= Clear box (phreaking) =

Amplifier for using post-pay pay phones without paying

A clear box is an amplifier used by phreaks to use post-pay pay phones without paying. In some locations, especially rural areas in the United States and Canada, pay phones were configured for "post-pay" operation. In this mode, the handset microphone is muted until payment is made. The user of a post-pay pay phone would dial first, wait until the called party answered, and at that point the user would be prompted to insert the coins. Upon receiving the correct payment for the call, the pay phone would then connect the microphone and allow the caller to speak. An artifact of this scheme was that the called party usually heard the ACTS tones produced by the pay phone upon coin deposit.
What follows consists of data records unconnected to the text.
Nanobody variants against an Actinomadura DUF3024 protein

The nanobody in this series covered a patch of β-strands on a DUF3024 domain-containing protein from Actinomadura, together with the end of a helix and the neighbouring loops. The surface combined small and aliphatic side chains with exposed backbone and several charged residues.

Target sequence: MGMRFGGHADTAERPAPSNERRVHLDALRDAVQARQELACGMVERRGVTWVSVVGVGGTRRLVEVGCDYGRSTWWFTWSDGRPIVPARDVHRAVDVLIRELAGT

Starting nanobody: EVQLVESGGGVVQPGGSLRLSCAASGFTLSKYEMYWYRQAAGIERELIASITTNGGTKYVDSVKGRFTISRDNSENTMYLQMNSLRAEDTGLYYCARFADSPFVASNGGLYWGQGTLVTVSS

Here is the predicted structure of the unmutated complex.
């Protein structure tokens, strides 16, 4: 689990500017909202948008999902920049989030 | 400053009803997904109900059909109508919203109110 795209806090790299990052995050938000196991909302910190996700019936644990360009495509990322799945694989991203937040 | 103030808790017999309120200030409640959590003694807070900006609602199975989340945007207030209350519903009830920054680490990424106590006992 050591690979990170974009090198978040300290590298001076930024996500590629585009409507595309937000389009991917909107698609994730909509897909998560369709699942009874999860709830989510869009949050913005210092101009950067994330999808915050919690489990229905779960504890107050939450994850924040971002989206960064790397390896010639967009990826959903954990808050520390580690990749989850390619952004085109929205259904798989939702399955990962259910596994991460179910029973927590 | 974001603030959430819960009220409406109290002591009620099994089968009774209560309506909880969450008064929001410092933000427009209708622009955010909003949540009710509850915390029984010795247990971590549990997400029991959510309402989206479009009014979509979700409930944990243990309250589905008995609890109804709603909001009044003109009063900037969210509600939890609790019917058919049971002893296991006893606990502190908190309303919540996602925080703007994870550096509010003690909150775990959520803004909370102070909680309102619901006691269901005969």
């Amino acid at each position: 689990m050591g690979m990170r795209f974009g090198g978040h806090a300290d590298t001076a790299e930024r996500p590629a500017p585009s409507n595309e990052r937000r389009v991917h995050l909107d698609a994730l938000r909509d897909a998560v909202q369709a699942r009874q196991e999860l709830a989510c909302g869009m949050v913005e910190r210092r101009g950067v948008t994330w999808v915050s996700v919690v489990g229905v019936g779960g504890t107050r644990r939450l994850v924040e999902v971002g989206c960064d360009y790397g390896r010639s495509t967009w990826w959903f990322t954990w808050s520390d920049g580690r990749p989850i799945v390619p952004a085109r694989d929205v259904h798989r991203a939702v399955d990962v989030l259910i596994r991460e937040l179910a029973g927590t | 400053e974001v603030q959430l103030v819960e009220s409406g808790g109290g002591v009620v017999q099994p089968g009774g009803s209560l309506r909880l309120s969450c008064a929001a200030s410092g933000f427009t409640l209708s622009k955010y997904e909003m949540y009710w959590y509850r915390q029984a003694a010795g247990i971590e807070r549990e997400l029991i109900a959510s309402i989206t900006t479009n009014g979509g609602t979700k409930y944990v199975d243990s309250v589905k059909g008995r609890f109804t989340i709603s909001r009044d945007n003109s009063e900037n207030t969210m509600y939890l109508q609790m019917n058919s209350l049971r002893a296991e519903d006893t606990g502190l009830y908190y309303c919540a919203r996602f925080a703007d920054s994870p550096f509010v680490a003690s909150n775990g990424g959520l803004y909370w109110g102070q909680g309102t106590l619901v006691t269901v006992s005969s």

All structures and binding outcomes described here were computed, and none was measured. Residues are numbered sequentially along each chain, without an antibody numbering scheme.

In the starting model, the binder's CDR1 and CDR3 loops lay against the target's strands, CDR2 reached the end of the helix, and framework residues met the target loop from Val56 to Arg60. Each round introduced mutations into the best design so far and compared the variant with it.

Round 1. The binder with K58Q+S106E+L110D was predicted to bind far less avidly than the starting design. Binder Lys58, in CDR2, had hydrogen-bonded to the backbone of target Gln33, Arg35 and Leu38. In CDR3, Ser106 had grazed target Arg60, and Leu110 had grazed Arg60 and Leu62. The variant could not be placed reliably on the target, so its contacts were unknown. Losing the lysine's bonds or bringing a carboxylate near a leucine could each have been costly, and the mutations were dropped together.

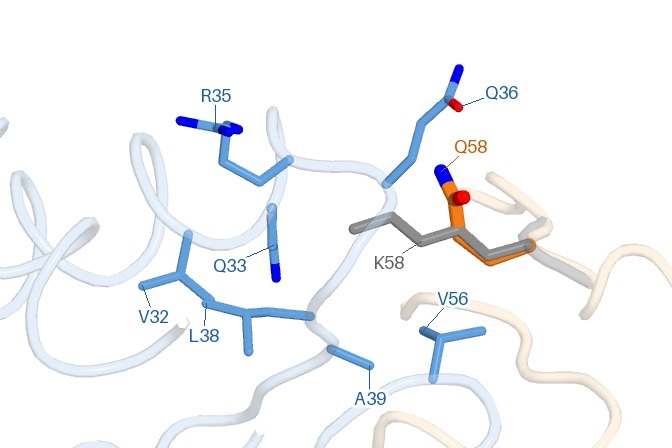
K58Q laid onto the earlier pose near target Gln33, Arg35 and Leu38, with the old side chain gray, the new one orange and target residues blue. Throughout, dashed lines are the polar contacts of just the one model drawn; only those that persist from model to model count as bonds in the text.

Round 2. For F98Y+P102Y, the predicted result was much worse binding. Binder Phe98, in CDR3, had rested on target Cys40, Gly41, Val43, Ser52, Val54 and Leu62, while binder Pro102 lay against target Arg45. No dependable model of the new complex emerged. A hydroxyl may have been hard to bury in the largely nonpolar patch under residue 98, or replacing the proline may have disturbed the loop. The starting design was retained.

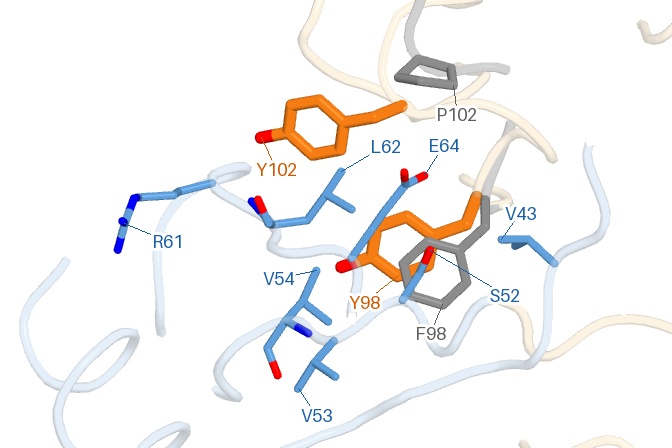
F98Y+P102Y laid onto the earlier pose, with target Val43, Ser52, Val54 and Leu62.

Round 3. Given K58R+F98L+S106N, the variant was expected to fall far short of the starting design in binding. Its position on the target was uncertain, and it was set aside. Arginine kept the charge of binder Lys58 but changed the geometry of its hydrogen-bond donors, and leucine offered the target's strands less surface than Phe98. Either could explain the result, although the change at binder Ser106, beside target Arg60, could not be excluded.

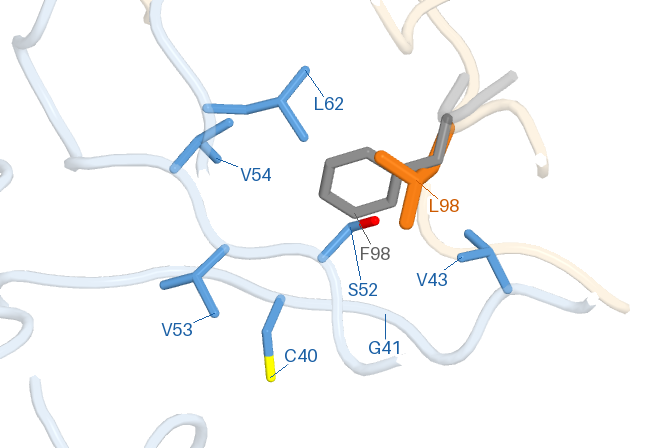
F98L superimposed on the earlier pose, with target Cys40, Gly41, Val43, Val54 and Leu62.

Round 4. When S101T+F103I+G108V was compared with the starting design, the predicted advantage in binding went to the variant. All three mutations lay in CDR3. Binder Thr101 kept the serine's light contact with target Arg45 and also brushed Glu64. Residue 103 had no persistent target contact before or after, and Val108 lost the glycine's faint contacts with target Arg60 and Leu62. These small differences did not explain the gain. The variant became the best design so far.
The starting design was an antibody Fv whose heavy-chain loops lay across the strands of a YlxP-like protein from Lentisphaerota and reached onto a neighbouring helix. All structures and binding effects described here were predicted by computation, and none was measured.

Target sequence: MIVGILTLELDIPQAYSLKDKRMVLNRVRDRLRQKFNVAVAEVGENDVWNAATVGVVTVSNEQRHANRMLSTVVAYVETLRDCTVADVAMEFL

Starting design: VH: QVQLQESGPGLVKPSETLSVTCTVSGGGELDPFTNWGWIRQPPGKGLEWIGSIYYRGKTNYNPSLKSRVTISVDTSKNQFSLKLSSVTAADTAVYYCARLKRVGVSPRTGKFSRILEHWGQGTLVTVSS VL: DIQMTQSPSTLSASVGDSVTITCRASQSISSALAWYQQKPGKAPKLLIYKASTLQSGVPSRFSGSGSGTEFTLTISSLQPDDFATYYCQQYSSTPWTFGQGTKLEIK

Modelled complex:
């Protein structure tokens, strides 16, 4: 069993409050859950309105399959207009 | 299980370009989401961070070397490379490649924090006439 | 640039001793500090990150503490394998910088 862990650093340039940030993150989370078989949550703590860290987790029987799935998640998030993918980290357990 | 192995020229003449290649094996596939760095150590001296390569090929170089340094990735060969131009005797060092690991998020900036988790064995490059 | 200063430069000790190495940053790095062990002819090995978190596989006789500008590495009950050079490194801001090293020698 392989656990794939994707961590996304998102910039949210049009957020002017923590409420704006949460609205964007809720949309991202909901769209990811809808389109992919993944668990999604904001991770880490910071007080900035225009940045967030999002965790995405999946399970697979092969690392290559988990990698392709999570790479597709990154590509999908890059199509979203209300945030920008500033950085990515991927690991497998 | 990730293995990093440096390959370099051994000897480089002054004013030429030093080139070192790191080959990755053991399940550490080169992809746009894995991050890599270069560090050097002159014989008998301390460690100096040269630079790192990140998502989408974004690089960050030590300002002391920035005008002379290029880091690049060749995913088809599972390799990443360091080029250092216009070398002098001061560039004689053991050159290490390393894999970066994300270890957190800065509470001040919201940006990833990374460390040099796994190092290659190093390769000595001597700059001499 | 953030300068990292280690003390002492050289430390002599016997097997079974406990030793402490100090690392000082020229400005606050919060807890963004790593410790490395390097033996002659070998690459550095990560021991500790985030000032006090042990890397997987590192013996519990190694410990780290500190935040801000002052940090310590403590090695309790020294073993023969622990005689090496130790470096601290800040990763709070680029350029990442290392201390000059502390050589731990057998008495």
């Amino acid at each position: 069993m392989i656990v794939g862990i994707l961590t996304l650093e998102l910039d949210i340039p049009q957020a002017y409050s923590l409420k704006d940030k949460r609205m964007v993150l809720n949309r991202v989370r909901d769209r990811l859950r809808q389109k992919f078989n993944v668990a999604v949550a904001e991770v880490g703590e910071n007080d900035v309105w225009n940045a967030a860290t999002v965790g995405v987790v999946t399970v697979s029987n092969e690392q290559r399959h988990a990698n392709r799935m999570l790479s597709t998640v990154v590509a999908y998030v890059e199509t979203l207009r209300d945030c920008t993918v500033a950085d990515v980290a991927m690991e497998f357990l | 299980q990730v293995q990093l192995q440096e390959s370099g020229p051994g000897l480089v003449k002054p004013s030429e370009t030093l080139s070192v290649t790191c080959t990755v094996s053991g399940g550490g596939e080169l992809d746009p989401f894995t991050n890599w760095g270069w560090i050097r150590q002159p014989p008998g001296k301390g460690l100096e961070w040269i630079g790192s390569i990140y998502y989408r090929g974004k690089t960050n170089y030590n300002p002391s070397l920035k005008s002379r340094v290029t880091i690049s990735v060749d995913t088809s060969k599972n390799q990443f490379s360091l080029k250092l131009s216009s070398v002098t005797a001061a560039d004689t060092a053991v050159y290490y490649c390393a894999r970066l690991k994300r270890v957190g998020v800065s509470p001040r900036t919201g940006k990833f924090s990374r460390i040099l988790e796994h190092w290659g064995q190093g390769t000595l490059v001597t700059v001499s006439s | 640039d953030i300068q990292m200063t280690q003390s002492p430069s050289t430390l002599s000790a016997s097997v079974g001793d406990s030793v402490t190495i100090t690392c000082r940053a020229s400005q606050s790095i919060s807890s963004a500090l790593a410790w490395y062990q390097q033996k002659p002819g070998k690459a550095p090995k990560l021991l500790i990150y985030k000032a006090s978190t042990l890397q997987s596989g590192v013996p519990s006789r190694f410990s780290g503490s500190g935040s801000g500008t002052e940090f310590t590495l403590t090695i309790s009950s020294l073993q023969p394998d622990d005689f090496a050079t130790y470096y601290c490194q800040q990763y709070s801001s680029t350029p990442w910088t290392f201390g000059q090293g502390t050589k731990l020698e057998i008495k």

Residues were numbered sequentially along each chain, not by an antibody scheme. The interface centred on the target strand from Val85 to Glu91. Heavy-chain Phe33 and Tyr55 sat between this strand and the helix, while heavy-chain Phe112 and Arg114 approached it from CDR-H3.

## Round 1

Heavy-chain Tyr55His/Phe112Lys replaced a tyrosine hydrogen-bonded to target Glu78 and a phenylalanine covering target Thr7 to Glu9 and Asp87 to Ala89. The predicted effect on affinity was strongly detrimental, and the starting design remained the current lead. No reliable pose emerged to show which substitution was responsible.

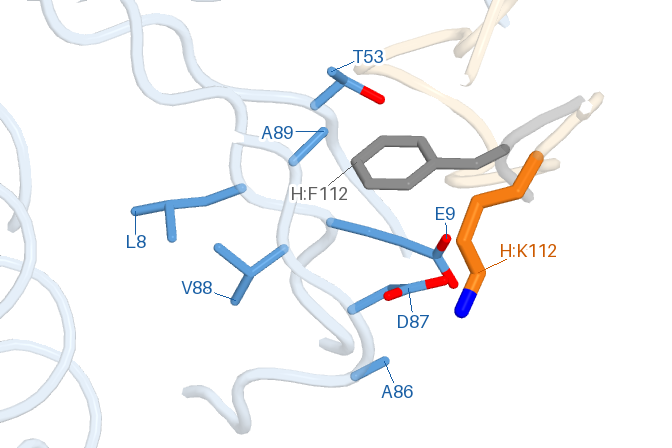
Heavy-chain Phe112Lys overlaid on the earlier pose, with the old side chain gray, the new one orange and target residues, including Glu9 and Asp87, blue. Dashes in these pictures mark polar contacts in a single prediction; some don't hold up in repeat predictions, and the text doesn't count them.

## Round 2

The clear box circumvented the handset mute by providing the phreak with another microphone, whose output is amplified and fed into an induction coil. The induction coil is then placed on the pay phone's line or on its case near a sensitive circuit, introducing the caller's voice via induction and bypassing the muted handset.

Several text files on the subject of the clear box observe that some calls, such as to time and weather services and other information lines, do not require voice input from the caller. On post-pay phones, calls to such numbers were effectively free without the use of a clear box.

The clear box has become obsolete with the widespread conversion of post-pay phones to pre-pay operation.